- Requirement -
Repeat the stretch of entries below from the line with "2. How does" through the line with "Tryptophan in place of Tyr29 and". Include both ends and add nothing.

- Given entries -
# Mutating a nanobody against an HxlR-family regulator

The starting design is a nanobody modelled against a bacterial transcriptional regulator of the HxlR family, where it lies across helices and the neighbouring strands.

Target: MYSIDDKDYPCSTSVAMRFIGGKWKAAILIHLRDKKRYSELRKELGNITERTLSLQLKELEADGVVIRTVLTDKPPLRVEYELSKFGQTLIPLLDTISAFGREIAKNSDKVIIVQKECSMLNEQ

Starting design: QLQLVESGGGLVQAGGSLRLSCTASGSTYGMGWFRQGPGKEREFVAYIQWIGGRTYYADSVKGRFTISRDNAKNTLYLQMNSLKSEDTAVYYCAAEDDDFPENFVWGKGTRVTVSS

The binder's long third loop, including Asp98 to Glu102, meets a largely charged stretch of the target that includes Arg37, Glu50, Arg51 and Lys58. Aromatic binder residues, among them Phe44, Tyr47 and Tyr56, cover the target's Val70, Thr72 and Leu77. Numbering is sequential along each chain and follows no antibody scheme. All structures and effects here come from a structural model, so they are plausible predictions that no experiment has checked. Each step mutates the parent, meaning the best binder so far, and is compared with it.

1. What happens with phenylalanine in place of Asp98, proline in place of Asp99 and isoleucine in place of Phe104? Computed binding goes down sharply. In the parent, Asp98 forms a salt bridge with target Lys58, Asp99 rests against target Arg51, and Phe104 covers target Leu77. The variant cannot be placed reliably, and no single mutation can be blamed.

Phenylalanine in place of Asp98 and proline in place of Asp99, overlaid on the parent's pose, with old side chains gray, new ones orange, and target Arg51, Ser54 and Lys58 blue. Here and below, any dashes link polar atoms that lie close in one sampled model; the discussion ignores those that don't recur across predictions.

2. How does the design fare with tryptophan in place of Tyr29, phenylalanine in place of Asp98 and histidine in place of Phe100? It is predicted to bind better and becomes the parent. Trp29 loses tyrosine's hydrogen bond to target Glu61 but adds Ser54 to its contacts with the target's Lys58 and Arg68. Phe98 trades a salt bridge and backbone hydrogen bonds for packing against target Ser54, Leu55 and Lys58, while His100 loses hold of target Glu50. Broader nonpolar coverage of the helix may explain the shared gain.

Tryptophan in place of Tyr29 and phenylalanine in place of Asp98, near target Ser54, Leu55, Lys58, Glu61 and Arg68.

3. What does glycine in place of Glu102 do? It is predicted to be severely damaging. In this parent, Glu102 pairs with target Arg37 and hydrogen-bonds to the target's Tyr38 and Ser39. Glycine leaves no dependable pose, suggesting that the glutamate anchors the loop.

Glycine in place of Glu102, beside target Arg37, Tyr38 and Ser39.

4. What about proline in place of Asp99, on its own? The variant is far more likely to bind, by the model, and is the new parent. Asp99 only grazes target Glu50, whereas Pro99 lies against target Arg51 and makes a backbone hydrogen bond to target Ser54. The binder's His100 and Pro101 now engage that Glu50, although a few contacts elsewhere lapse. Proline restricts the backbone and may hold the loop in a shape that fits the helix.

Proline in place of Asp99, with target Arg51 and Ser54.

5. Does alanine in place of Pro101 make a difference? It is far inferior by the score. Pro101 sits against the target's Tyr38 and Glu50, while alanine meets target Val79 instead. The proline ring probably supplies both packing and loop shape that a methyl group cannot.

- Response to the exercise -
2. How does the design fare with tryptophan in place of Tyr29, phenylalanine in place of Asp98 and histidine in place of Phe100? It is predicted to bind better and becomes the parent. Trp29 loses tyrosine's hydrogen bond to target Glu61 but adds Ser54 to its contacts with the target's Lys58 and Arg68. Phe98 trades a salt bridge and backbone hydrogen bonds for packing against target Ser54, Leu55 and Lys58, while His100 loses hold of target Glu50. Broader nonpolar coverage of the helix may explain the shared gain.

Tryptophan in place of Tyr29 and phenylalanine in place of Asp98, near target Ser54, Leu55, Lys58, Glu61 and Arg68.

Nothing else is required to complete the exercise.